Doctor: No, thank you very much for trying to help, but I’m quite all right now.
Man: Well, are you going to finish my check-up now? Are you going to check my heart and my lungs?
Doctor: Oh, yes, of course. Sit up here, please.
I’m quite all right now.
What does “quite” mean in this sentence?
Does it mean “somewhat” or does it mean “completely”?
It modifies the expression “I’m alright” and gives it more weight.
Quite means fairly, rather, reasonably etc. (It is not somewhat)
Thank you so much, Torsten
Thank you so much, Anglophile
Quite is a weird word. It refers to quantity or degree. It is most commonly used with ‘not’. ‘Not quite’ means almost. ‘Quite’ without the word ‘not’ means ‘enough’ or ‘plenty’.
I am not quite done.
This means very close to being done.
I need $200 to to buy a new video card for my computer. I don’t quite have enough money yet.
This would not mean I have $100. It would probably mean I have $170 or $190. I only need a little bit more.
There will be 30 children at the birthday party. If you have 55 pieces of candy to give to the children, you don’t quite have enough to give them two pieces each.

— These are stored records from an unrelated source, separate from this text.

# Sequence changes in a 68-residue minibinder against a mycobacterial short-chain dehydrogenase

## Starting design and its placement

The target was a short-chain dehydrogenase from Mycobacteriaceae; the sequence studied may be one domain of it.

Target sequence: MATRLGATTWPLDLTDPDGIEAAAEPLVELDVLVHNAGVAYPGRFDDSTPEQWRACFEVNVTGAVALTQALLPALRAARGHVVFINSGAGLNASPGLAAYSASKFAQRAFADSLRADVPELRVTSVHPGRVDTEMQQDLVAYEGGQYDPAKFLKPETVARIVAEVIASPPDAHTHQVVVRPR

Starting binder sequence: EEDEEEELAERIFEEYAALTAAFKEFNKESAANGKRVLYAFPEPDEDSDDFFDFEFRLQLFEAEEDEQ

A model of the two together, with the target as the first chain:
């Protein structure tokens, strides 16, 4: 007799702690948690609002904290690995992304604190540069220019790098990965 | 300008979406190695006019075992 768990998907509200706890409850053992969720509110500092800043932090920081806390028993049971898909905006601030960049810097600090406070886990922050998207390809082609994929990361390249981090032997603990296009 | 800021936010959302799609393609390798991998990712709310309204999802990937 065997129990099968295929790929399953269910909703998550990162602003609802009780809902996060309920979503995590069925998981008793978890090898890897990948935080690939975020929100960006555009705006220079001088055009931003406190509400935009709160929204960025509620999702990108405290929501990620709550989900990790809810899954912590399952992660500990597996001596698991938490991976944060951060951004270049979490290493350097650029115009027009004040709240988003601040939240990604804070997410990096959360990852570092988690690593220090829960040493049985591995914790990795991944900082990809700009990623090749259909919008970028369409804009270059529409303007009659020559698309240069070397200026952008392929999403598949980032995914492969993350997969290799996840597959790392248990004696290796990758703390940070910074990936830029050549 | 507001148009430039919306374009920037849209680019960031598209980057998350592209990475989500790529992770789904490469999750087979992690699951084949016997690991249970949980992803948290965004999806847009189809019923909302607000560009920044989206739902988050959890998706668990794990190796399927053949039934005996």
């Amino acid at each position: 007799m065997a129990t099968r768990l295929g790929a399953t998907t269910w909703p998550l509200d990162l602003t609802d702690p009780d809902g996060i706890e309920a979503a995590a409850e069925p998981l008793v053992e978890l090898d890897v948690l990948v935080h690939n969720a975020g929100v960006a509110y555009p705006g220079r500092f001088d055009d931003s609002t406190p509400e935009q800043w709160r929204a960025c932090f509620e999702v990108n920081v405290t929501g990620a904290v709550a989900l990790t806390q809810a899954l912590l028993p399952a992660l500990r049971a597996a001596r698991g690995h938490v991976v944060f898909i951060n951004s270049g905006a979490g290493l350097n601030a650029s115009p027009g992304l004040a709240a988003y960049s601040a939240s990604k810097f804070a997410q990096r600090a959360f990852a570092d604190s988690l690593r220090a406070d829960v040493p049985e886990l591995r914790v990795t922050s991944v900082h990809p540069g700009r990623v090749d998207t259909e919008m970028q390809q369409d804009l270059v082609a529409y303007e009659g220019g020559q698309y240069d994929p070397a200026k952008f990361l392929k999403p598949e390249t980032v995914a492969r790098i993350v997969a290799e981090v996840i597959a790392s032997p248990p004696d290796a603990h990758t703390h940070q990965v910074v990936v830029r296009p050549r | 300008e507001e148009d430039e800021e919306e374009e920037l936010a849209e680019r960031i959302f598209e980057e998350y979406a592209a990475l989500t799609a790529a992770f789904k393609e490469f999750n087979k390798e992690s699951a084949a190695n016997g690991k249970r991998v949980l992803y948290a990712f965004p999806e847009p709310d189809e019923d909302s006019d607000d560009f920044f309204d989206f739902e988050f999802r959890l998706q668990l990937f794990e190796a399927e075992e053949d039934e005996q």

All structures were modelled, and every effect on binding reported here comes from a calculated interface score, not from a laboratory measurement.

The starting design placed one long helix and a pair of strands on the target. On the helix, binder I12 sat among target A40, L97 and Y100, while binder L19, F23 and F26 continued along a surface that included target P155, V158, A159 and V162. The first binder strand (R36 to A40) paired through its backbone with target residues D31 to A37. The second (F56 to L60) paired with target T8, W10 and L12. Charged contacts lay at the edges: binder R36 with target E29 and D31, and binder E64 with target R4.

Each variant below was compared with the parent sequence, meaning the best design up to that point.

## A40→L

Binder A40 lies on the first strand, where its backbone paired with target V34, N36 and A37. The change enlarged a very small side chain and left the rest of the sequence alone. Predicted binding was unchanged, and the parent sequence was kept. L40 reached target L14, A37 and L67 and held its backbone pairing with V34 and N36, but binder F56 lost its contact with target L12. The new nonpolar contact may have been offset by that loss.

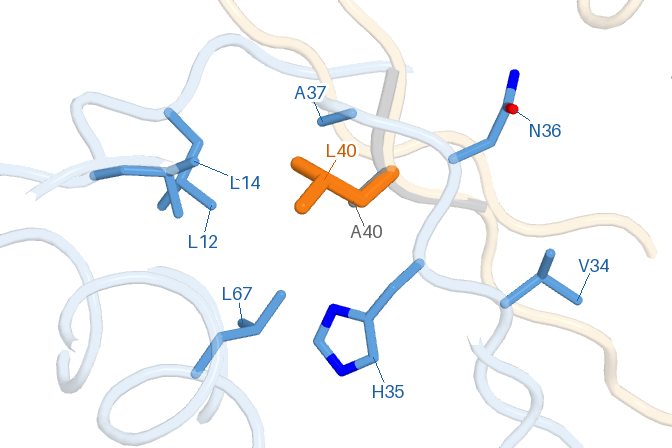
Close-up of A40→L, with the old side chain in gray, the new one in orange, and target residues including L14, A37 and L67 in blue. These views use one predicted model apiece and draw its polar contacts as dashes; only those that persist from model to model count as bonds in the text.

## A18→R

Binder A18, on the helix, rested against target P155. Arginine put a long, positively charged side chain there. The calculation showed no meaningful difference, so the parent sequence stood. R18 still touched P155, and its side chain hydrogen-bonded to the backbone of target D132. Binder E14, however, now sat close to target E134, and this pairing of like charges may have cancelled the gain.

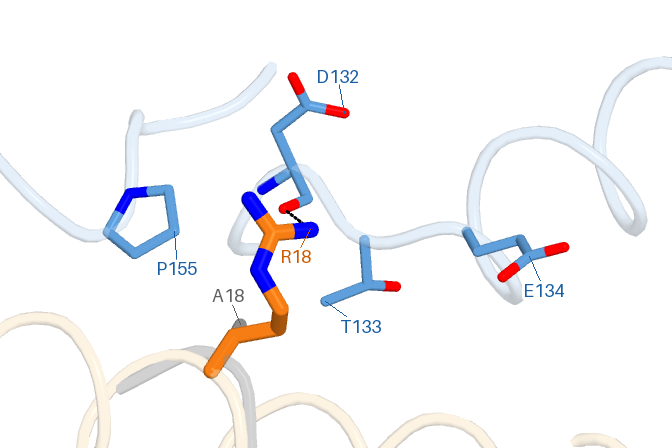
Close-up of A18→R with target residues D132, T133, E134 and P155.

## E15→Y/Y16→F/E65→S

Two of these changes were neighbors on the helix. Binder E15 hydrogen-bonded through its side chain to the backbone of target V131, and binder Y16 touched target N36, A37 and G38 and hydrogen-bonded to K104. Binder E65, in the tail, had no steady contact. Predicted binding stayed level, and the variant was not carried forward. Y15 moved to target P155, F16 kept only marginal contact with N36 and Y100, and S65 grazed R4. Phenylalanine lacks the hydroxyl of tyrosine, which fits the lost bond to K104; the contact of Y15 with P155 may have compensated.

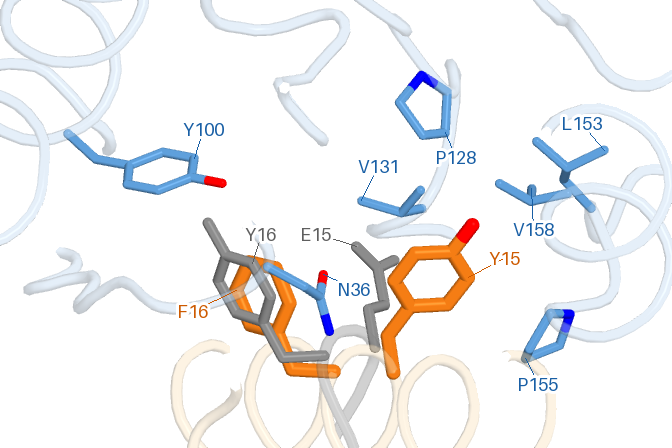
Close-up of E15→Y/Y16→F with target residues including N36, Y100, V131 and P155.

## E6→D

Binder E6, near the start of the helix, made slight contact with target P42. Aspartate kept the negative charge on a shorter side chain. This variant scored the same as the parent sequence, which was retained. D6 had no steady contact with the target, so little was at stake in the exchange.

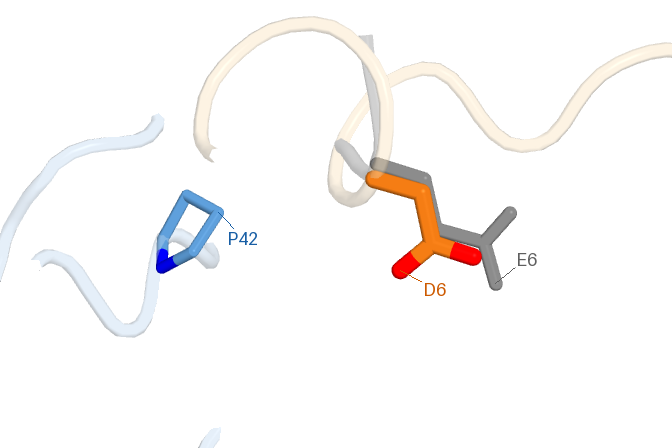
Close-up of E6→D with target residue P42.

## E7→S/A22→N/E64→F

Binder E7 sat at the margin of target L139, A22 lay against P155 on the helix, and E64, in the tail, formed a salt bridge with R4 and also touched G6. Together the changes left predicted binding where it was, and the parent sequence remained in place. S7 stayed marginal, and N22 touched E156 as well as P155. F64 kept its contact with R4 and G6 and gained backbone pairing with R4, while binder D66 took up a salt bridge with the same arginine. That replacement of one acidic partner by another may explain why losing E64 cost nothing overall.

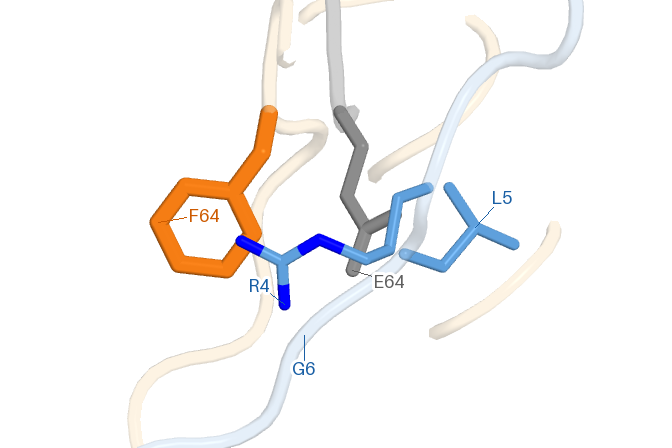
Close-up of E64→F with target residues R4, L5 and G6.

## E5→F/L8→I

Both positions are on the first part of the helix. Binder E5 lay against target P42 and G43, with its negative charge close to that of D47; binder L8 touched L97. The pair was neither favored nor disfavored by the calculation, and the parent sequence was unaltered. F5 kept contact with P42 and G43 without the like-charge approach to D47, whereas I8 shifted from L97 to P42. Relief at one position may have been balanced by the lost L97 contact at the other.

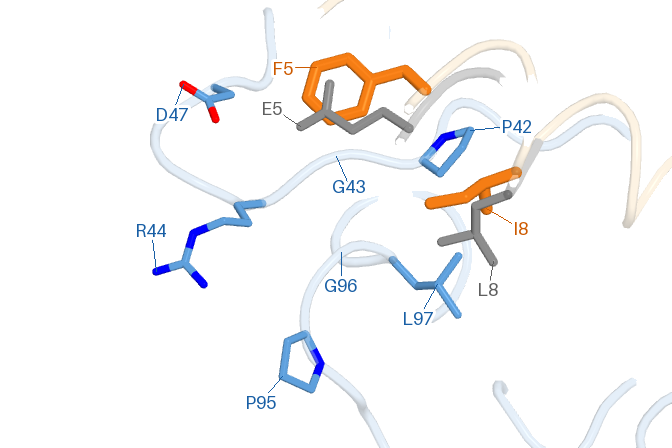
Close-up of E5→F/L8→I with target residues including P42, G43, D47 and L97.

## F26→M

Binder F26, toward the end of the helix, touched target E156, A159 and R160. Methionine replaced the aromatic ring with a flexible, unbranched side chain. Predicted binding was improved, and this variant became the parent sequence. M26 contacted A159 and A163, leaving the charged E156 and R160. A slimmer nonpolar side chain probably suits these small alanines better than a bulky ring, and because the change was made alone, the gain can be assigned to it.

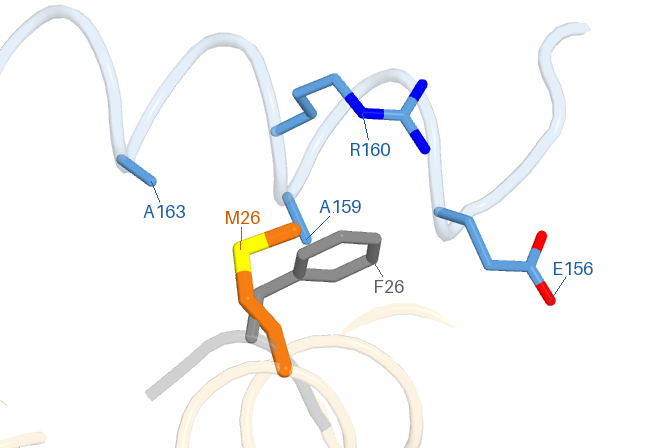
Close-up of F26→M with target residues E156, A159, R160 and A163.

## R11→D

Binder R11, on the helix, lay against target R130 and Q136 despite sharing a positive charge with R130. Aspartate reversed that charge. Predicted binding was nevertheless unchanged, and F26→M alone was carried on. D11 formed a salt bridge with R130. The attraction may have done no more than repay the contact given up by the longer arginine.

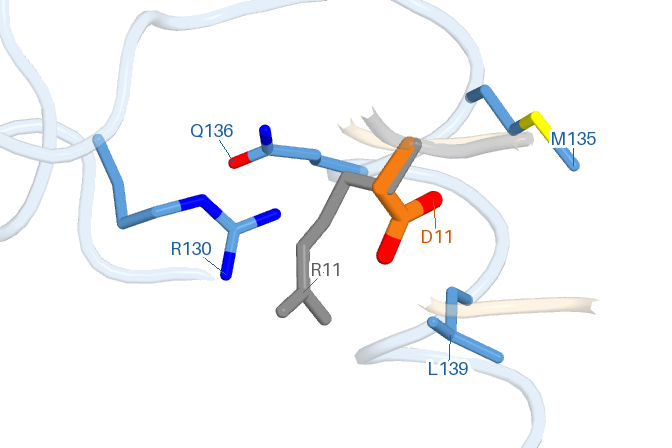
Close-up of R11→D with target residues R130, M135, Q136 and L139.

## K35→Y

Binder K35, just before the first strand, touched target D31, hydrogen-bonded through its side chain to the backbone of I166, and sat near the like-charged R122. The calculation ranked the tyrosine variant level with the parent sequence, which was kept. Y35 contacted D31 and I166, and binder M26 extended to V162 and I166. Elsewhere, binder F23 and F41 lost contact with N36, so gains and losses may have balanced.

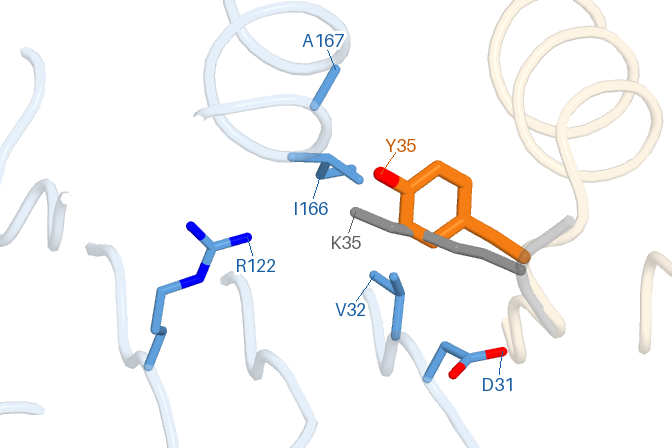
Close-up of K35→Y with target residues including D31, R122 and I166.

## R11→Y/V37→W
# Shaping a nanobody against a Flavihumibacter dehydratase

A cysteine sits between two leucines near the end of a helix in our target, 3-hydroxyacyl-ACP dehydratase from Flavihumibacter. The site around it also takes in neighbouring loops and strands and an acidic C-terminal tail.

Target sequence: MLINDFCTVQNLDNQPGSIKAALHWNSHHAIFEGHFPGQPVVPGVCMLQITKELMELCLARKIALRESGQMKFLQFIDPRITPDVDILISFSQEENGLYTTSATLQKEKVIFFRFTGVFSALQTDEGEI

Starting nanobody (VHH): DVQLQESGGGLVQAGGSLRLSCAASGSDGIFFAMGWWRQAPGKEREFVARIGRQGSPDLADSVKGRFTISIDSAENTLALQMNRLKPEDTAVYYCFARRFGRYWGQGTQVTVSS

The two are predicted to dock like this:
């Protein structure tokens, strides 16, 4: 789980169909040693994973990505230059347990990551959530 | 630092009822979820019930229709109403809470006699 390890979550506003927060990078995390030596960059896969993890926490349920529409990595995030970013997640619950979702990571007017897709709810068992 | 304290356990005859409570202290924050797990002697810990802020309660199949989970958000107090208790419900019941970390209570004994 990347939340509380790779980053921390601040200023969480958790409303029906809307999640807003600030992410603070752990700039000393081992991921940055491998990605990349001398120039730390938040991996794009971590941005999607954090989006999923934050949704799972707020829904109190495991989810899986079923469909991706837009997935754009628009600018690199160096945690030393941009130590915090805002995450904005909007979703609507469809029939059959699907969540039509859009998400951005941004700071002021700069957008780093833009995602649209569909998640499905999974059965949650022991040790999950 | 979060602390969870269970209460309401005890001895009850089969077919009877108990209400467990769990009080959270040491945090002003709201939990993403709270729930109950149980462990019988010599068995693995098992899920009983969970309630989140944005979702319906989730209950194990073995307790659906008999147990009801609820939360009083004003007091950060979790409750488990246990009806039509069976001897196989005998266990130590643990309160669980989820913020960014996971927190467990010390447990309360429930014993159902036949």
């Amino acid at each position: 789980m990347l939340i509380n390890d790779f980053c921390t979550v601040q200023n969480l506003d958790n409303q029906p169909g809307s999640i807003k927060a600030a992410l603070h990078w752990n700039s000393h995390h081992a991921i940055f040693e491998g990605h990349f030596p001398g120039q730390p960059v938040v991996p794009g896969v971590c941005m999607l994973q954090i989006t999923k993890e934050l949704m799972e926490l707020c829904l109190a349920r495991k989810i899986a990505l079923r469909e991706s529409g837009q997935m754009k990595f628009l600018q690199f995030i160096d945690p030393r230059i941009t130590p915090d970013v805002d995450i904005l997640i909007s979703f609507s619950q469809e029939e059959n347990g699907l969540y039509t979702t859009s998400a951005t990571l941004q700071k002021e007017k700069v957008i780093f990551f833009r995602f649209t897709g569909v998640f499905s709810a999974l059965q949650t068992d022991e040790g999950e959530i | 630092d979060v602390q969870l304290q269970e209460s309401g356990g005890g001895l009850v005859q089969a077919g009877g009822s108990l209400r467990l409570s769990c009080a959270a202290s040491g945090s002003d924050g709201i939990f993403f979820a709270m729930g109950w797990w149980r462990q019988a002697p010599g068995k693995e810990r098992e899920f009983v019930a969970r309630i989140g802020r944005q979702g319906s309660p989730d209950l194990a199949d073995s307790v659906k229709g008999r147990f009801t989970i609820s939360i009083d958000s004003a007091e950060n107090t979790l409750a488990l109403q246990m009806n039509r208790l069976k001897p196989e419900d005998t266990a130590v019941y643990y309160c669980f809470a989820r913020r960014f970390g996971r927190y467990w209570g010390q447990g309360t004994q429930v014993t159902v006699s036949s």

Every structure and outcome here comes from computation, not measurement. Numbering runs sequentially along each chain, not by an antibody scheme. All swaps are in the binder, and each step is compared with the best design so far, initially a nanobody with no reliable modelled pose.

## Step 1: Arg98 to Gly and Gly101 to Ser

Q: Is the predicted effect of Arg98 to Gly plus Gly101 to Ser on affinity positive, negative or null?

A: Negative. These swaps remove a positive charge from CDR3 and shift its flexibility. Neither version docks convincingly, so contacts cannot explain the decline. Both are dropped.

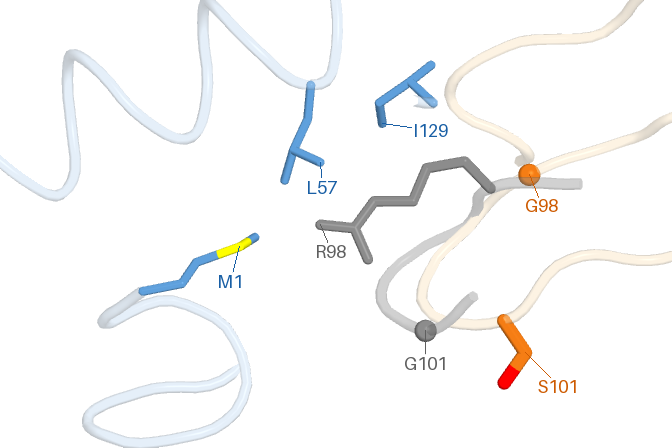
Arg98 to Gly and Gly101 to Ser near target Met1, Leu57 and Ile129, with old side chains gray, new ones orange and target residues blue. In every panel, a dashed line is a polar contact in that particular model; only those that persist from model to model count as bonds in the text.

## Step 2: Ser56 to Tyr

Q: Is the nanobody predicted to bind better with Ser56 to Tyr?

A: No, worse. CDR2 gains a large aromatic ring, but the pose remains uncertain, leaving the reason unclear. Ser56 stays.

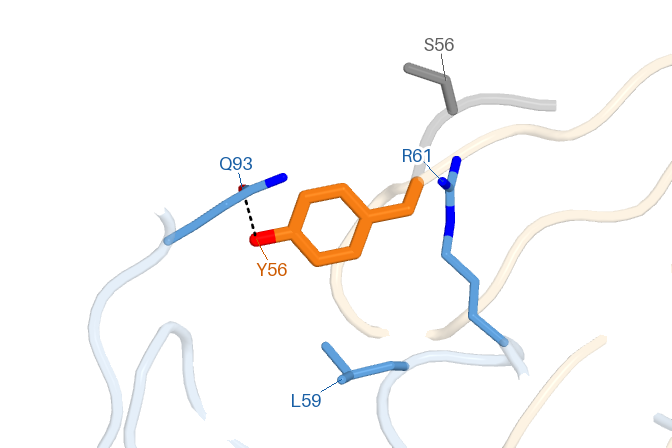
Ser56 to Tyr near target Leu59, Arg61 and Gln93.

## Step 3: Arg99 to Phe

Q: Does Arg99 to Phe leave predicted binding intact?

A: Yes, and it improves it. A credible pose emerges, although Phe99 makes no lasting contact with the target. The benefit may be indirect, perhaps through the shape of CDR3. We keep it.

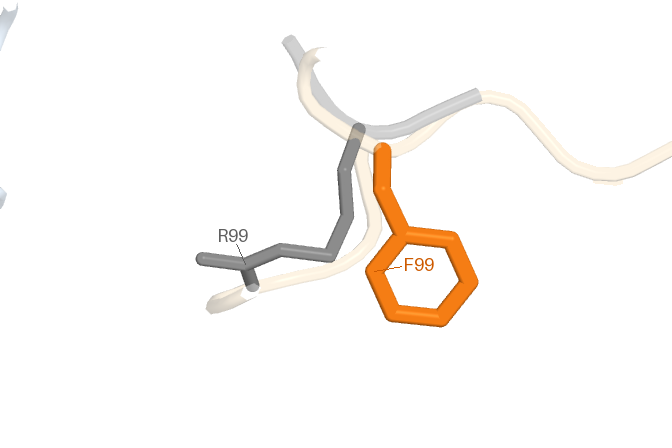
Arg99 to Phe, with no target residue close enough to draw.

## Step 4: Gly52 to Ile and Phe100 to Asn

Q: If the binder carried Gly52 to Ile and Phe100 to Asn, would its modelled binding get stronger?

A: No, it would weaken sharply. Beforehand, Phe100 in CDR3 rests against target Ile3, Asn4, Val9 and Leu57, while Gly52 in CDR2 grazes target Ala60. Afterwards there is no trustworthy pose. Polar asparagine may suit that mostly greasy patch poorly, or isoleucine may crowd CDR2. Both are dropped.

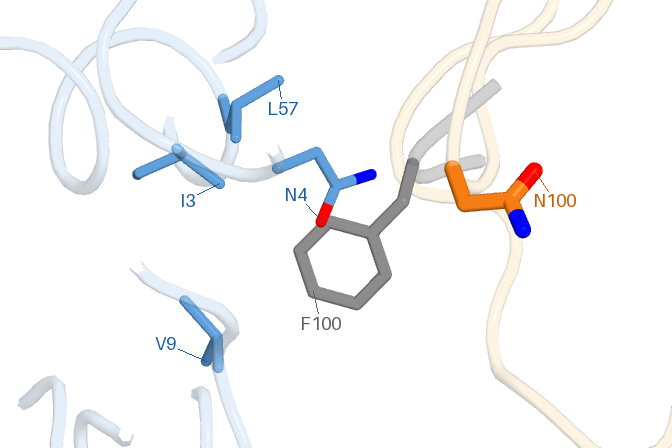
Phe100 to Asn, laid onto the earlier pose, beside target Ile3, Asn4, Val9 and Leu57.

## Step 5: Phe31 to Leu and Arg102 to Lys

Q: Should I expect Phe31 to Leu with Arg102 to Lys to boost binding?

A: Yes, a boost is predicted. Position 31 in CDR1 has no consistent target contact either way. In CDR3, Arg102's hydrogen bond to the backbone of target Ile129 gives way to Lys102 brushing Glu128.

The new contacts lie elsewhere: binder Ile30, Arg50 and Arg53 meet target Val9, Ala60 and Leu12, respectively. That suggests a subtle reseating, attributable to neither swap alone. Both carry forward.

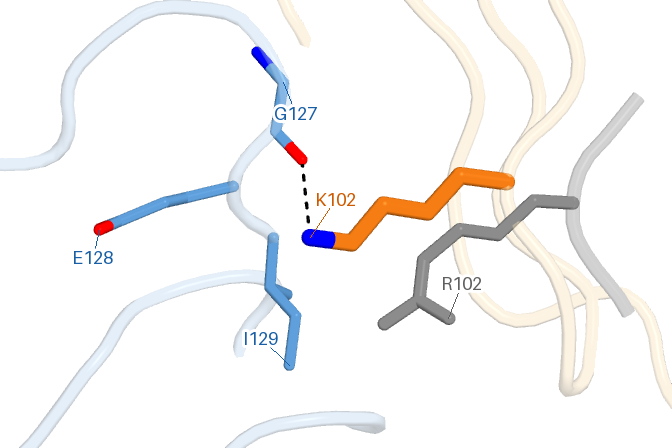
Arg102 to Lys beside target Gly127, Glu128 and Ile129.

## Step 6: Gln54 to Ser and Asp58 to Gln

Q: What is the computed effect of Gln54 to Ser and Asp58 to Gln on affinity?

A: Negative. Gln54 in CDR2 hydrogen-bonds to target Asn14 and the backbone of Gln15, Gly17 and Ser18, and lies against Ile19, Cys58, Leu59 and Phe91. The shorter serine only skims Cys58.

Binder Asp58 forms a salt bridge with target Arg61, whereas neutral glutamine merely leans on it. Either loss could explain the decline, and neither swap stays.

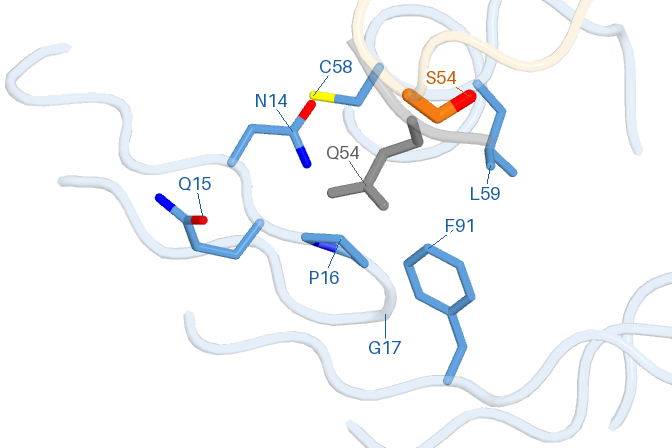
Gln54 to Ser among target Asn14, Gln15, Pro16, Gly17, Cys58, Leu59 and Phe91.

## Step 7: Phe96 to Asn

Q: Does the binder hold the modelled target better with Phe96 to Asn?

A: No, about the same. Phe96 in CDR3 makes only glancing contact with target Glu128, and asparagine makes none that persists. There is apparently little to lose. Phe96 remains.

There will be 30 children at the birthday party. If you have 65 pieces of candy, you have quite enough to give them two pieces each.
#4 means you have plenty of candy. So it is not a concern. ‘Quite alright’ is similar. The doctor is quite alright, so it is not a concern.
Thank you so much, NearlyNapping
Very nice explanation.
I have one more question:
Is “completely” a synonym for “quite” in this case?
Sorry for the delay. I just noticed this question. Sometimes completely can be used as a synonym for quite.
In the four sentences in my last post, ‘completely’ could be used in the first one, but not in the other three. I think the difference is that completely does not work well with countable nouns. If you used completely in that way it would be understood, but is awkward.